Idan Dardikman summarizes this question wonderfully:

Decorators are just a clean syntax for wrapping a piece of code with a function

TypeScript has experimental support for decorators. However, there is an ECMAScript decorator proposal that has reached stage 2 (draft), so they could eventually land in vanilla JS.

As mentioned earlier, there are different types of decorators. For example, we could attach a decorator to a class:

@Component()
class HeroComponent {}
}

The @Component() is an excellent example for a class decorator, and it's one of the core building blocks in Angular. It attaches additional metadata to the class.

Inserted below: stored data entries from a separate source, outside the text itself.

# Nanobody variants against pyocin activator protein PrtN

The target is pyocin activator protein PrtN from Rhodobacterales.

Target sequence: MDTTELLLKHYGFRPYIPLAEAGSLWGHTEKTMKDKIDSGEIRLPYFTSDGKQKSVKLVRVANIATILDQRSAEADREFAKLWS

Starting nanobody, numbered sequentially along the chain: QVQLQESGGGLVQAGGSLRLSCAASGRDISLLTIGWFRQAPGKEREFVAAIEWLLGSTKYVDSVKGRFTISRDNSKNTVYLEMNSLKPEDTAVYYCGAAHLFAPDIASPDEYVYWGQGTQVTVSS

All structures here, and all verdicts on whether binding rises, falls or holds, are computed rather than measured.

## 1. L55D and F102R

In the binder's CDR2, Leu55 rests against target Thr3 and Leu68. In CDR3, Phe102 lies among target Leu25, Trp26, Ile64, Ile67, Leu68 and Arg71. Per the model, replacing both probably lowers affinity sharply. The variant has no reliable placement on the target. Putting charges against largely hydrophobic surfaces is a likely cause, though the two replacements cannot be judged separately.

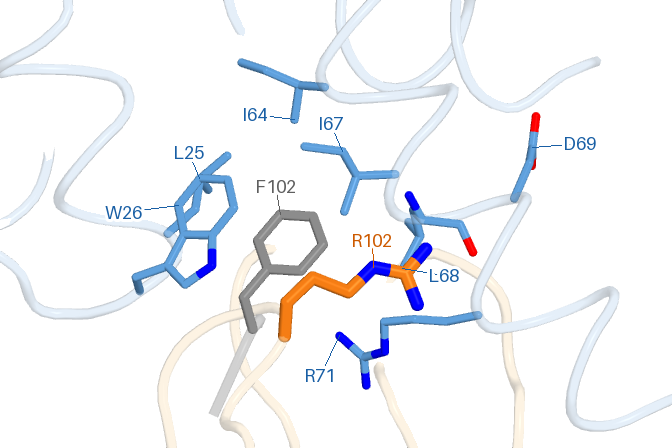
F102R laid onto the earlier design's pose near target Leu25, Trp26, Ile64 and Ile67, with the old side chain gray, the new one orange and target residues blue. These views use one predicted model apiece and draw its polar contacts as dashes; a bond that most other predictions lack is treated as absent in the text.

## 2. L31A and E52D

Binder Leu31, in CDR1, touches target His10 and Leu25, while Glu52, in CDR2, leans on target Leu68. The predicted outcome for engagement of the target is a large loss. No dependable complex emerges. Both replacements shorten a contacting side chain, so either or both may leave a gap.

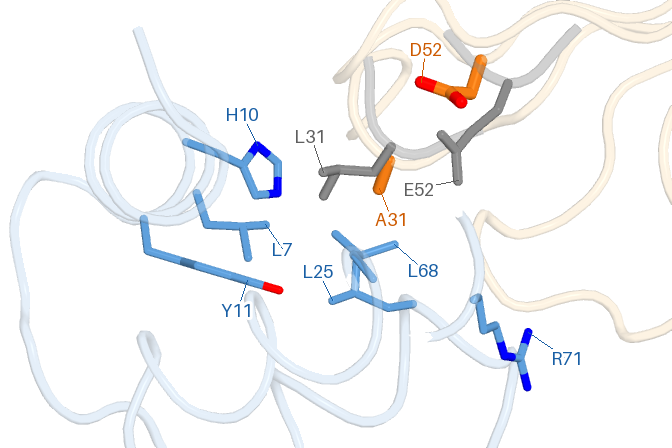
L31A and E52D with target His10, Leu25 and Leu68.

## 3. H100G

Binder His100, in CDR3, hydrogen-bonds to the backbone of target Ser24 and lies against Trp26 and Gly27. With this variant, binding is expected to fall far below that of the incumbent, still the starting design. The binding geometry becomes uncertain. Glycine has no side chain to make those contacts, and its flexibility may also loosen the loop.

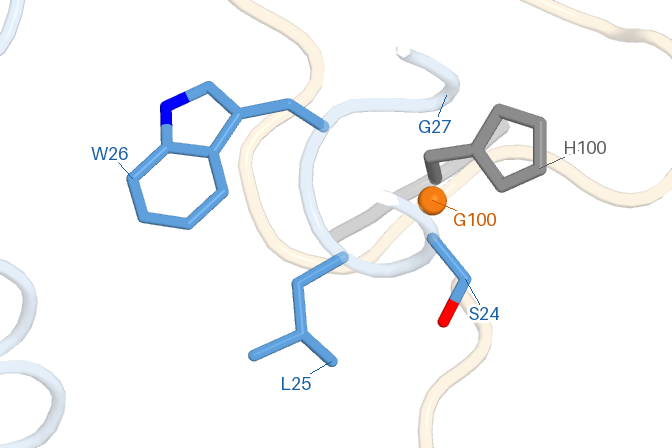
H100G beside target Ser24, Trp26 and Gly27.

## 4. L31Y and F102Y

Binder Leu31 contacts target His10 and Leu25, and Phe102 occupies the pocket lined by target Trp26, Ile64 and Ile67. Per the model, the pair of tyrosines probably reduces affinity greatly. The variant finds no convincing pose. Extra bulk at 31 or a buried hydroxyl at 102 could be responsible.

Most likely you'll also encounter some property, method or parameter decorators along the way:

@Component()
class HeroComponent {
  @Input() name: string;

  constructor(@Inject(TOKEN) someDependency: number) {}

  @deprecated
  greet() {
    console.log('Hello there!');      
  }
}

So decorators are quite universal, expressive, and powerful. Now, this blog post is not about explaining decorators in all their details. In this post, we implement a property decorator to explore their behavior, but we won't look at the implementation of other types of decorators. If you want to learn more about decorators in general, I highly recommend the official documentation, this gentle introduction or this fabulous series on a variety of topics related to decorators.

The @Clamp Decorator

It's time for an example to understand the behavior that I mentioned in the beginning. The claim was that decorators are not instance-targeted and only called once per class and usage.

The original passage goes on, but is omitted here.